Aku mengajak Agra untuk ikut serta ke acara Opening Rohis tersebut. Kemudian
kami datang ke masjid tempat berlangsungnya acara. Acara itu ada proyektor, dan
infocus yang sudah terpasang. Aku melihat berbagai macam foto yang lucu, dari
yang wajah ane sampai yang melas. Semuanya membuatku tertawa tebahak-bahak. Aku
juga berkenalan dengan teman-teman yang lain. Dari situ aku mengenal Aisyah,
anak kelas X2. Dia sangat cantik dan baik.
Aku
mulai mengenal apa itu mentoring, dan disitu mentoring selalu dilaksanakan di
Sevel. Lumayan seruh siih selain bisa sambil makan, kita bisa sharing
pelajaran. Lumayan yaahh setelah beberapa lama ikut mentoring nilai pelajaran
naik semua. Tetapi tidak dalam konflik. Ternyata berdakwah itu tidak mudah, ada
saja yang tidak suka. Aku mencoba untuk mengajak teman-teman sholat, namun
jawabannya selalu sama, “gua nitip”. Kadang aku suka balikin, “Ya udah gua titipin
sama malaikat pencabut nyawa”. Dan dari mereka sendiri banyak yang merespon
dari tertawa, bahkan menjadi gusar.
Semakin
kesini aku mengenali arti hijab dan jarak sesungguhnya perlahan aku mulai dari
berbicara, melihat, bahkan bertegur sapa. Semua berusaha aku jalani dan aku
dalami. Agra tampaknya tidak begitu menyukainya. Mungkin ia masih beradaptasi.
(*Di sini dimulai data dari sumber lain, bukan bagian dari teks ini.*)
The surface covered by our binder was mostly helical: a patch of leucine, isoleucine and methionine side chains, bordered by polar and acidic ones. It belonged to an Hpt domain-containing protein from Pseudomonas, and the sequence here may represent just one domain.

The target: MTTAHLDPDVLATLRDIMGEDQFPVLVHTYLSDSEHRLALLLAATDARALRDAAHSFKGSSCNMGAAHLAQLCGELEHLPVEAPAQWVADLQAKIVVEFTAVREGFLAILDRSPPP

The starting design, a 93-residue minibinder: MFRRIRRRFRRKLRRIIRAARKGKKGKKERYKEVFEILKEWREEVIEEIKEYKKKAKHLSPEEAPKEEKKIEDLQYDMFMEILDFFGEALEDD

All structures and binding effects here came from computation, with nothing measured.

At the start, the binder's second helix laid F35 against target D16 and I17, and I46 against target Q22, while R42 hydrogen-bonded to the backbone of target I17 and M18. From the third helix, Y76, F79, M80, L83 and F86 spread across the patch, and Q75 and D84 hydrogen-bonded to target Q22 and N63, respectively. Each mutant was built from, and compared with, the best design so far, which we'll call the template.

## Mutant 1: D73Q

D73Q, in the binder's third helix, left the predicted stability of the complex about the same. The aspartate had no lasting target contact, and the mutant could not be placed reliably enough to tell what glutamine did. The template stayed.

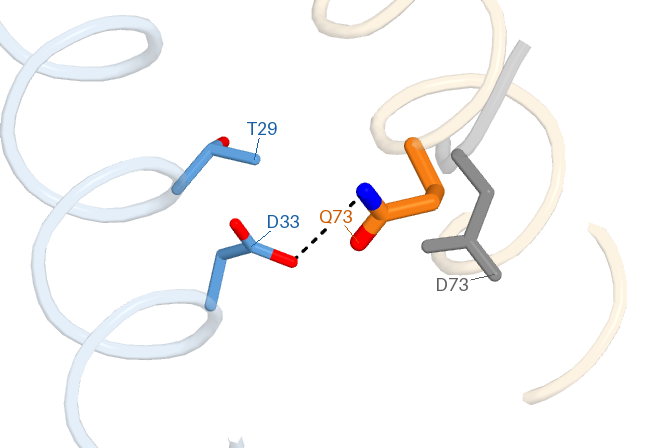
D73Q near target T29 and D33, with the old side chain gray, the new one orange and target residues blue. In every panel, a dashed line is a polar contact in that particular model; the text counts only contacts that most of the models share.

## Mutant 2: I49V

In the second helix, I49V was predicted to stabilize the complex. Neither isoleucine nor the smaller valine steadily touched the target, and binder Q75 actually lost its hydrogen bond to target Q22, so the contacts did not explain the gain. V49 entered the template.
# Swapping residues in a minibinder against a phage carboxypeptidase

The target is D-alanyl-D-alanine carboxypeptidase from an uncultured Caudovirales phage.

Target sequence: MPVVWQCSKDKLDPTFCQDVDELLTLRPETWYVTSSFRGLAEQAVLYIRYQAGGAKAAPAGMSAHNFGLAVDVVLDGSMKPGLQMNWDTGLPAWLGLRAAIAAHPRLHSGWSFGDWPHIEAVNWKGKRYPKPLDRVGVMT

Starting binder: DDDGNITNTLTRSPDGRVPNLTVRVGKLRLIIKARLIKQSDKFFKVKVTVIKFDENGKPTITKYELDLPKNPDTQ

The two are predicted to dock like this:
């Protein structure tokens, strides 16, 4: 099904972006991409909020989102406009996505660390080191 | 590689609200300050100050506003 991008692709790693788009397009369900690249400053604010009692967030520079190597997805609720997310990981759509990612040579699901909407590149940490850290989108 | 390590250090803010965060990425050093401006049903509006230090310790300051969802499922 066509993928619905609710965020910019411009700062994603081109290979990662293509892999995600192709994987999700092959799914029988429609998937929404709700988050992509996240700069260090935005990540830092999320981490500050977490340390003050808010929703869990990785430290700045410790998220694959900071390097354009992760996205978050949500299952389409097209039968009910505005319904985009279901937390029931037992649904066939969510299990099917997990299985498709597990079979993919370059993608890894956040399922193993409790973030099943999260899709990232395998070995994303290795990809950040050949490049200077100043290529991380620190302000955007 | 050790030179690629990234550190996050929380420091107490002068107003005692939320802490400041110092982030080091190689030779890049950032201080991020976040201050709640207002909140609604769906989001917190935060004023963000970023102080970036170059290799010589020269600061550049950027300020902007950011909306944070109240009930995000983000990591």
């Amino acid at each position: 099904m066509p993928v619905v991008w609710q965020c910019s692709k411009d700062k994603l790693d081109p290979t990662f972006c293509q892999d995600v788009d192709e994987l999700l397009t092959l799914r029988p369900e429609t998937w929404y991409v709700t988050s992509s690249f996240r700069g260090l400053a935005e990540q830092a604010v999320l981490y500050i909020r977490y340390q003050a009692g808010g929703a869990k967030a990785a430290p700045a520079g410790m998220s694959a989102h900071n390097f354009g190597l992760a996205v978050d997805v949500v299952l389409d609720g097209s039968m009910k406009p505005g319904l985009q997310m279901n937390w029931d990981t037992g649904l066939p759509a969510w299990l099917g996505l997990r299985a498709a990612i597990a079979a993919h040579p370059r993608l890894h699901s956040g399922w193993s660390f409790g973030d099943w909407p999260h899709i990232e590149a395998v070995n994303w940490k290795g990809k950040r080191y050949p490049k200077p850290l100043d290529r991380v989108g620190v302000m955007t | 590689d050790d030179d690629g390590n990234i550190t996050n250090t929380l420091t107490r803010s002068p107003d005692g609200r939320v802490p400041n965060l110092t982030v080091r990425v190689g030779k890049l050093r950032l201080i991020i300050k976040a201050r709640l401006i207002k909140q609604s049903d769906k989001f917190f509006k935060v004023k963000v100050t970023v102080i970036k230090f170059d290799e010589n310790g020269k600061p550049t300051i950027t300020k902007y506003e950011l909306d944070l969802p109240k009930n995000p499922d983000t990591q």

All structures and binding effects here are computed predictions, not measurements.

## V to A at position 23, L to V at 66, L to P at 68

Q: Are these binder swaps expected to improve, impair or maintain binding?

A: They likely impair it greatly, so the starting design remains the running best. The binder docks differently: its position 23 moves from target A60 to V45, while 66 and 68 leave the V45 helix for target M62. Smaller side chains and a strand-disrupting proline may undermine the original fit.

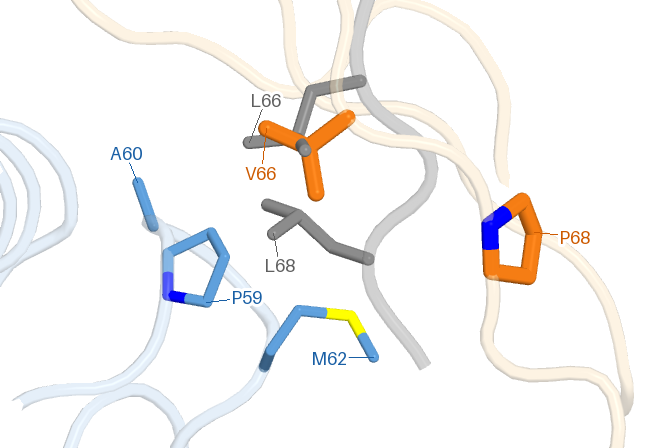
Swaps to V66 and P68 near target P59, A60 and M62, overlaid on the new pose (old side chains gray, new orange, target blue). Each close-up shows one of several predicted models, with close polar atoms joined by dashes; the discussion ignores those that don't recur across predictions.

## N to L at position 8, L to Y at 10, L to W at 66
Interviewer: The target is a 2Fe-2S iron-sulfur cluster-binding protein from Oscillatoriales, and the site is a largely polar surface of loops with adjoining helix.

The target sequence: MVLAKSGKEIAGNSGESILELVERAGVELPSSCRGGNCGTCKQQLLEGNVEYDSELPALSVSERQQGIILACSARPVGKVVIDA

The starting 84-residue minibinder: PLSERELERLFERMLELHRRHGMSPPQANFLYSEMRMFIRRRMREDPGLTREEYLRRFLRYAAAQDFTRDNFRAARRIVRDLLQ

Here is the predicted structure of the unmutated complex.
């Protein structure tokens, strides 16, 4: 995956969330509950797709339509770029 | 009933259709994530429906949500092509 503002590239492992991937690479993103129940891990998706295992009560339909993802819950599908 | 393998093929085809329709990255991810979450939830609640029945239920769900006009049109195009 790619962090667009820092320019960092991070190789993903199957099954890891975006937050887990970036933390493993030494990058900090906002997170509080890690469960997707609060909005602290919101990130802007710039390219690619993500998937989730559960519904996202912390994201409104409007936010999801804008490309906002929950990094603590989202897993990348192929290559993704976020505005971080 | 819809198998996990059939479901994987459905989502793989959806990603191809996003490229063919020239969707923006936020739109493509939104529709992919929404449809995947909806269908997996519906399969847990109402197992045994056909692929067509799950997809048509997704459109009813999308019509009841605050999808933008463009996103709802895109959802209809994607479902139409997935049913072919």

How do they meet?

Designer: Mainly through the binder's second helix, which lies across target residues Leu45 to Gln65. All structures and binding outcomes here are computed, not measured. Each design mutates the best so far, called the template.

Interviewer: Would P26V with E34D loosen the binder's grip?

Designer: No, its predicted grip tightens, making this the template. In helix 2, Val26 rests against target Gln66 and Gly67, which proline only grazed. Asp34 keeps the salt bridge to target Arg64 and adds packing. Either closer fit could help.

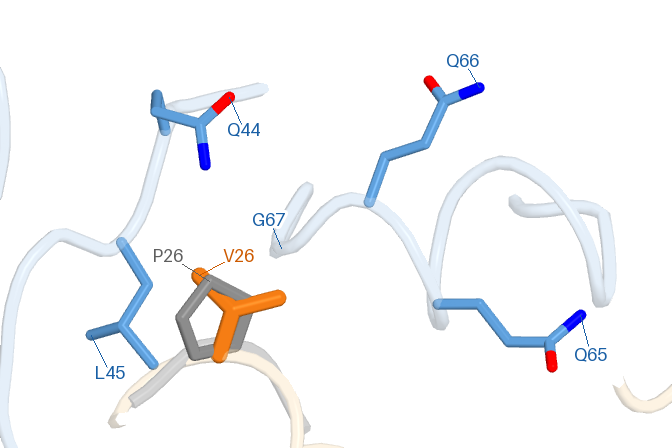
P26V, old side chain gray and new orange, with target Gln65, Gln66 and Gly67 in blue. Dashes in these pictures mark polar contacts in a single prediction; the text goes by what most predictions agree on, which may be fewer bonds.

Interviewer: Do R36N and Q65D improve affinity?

Tetapi semenjak itu beberapa teman mulai menghindar. Apa yang salah dengan diri
ini, aku mencoba menerapkan sebagi seorang muslim yang baru belajar. Apakah aku
begitu kaku. Aku mencoba berbaur tapi tetap dengan jarak, namun beberapa respon
seolah tidak peduli.
Beberapa
teman mentoring seperti Dody dan kawan-kawan selalu berusaha keras menegurku
dan mengadukanku kepada Murrobbi ketika aku berdekatan dengan akhwat. Namun
bagaimana cara menjaga jarak dengan akhwat yang satu kelompok, terlebih jika
tugas itu sangat penting. Namun beberapa dari mereka seolah tidak peduli pada
hal itu. Perbedaan membuat jarak yang besar pada setiap orang. Hingga sebagian
besar kelas memilih untuk menjauhiku. Mungkin karena sifatku. Semuanya menjauh
cepat atau lambat. Tetapi tetap aku juga mengukir prestasi dikelas.
Semua
orang respect denganku tapi tak membuat mereka dekat denganku. Hingga pada
suatu ketika aku menemukan bahwa ada mentoring yang pacaran, aku berusaha
mentelusuri bersama Agra. Hingga aku memukan seseorang sedang berdua di lantai atas,
dekat lab fisika mereka sedang berduaan dengan mesranya. Aku langsung bersama
Agra langsung datang dan melihat orang itu. Tepat didepan kami kami melihati
teman mentoring kami Dody sedang berdua dengan akhwat yang tidak aku kenal.
Ternyata selama ini beliau pacaran.
Seketika mereka kaget
dan melepaskan pandangan mereka juga tangan mereka. Akhirnya aku berinisiatif
untuk mengadukan ini kepada Murobi kami, Kak Aswad. Sontak responnya kaget, dan kecewa.
Segera Dody diajak ketemu 2 hari setelahnya. Semenjak saat itu, Dody tidak
pernah merespon semua omongan kami, begitu juga sebaliknya. Satu hal yang harus
aku pahami bahwa ketika kita mengajak tidak semua orang bisa terima dengan
keadaan kita. Tetapi tetaplah tersenyum dan jadi diri sendiri, karena hidup
tidak perlu berpura-pura dan hargailah dirimu.